■ WHAT THE TASK ASKS: Start at the line below containing "Starting minibinder, 75" and stop at the line containing "structure tokens, strides". Repeat every line of that stretch exactly, and nothing outside it.

■ DATA TO USE:

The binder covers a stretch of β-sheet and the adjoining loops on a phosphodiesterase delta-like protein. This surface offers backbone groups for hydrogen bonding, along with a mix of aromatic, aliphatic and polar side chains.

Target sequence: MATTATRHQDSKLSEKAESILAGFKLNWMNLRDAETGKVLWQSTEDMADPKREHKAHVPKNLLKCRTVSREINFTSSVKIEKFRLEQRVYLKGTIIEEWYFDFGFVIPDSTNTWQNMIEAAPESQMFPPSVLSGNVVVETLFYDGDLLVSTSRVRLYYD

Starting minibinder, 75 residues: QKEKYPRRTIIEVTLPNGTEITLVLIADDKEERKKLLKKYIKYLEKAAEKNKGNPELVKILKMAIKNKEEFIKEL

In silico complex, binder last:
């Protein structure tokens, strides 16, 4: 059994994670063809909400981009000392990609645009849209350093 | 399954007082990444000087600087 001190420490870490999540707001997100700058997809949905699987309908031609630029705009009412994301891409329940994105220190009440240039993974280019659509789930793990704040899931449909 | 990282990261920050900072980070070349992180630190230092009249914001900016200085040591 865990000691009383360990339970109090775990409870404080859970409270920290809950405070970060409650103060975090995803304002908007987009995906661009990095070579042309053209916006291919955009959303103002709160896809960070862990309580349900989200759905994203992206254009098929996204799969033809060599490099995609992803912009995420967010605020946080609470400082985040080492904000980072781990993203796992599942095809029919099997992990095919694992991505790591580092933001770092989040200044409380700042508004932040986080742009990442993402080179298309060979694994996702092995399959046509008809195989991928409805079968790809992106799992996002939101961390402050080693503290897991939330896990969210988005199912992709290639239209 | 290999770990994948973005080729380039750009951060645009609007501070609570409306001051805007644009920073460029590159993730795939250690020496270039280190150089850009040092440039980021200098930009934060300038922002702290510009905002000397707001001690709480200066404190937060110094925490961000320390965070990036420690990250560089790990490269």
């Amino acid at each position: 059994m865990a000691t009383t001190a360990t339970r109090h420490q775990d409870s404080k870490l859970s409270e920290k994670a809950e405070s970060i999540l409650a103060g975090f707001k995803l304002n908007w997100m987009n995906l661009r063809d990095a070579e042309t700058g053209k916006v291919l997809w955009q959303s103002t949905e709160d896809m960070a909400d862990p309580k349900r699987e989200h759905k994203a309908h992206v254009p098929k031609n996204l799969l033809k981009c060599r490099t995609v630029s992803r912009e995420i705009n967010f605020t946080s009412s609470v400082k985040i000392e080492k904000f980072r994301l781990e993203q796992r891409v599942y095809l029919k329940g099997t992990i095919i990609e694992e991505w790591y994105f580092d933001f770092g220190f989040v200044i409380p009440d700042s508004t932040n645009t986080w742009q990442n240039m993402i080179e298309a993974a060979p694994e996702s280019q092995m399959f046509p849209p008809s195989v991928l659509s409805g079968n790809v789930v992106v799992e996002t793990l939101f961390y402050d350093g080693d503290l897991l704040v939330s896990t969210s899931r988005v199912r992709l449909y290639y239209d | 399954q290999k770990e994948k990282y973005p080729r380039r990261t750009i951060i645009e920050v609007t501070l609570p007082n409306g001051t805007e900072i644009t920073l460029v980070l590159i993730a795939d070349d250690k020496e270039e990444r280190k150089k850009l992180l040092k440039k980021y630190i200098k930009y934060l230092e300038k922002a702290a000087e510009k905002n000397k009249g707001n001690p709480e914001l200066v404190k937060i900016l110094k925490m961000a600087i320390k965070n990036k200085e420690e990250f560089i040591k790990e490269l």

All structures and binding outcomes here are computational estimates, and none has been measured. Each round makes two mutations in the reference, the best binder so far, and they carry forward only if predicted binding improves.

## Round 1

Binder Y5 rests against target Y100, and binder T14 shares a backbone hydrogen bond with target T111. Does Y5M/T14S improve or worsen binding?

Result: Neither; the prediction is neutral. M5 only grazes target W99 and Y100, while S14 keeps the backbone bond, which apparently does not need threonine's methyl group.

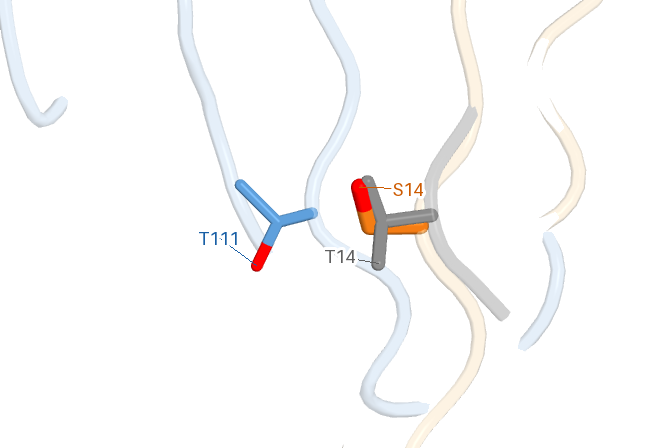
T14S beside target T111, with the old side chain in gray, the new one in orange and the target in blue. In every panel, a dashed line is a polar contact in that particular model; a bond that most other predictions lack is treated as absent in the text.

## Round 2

■ EXERCISE SOLUTION:
Starting minibinder, 75 residues: QKEKYPRRTIIEVTLPNGTEITLVLIADDKEERKKLLKKYIKYLEKAAEKNKGNPELVKILKMAIKNKEEFIKEL

In silico complex, binder last:
């Protein structure tokens, strides 16, 4: 059994994670063809909400981009000392990609645009849209350093 | 399954007082990444000087600087 001190420490870490999540707001997100700058997809949905699987309908031609630029705009009412994301891409329940994105220190009440240039993974280019659509789930793990704040899931449909 | 990282990261920050900072980070070349992180630190230092009249914001900016200085040591 865990000691009383360990339970109090775990409870404080859970409270920290809950405070970060409650103060975090995803304002908007987009995906661009990095070579042309053209916006291919955009959303103002709160896809960070862990309580349900989200759905994203992206254009098929996204799969033809060599490099995609992803912009995420967010605020946080609470400082985040080492904000980072781990993203796992599942095809029919099997992990095919694992991505790591580092933001770092989040200044409380700042508004932040986080742009990442993402080179298309060979694994996702092995399959046509008809195989991928409805079968790809992106799992996002939101961390402050080693503290897991939330896990969210988005199912992709290639239209 | 290999770990994948973005080729380039750009951060645009609007501070609570409306001051805007644009920073460029590159993730795939250690020496270039280190150089850009040092440039980021200098930009934060300038922002702290510009905002000397707001001690709480200066404190937060110094925490961000320390965070990036420690990250560089790990490269």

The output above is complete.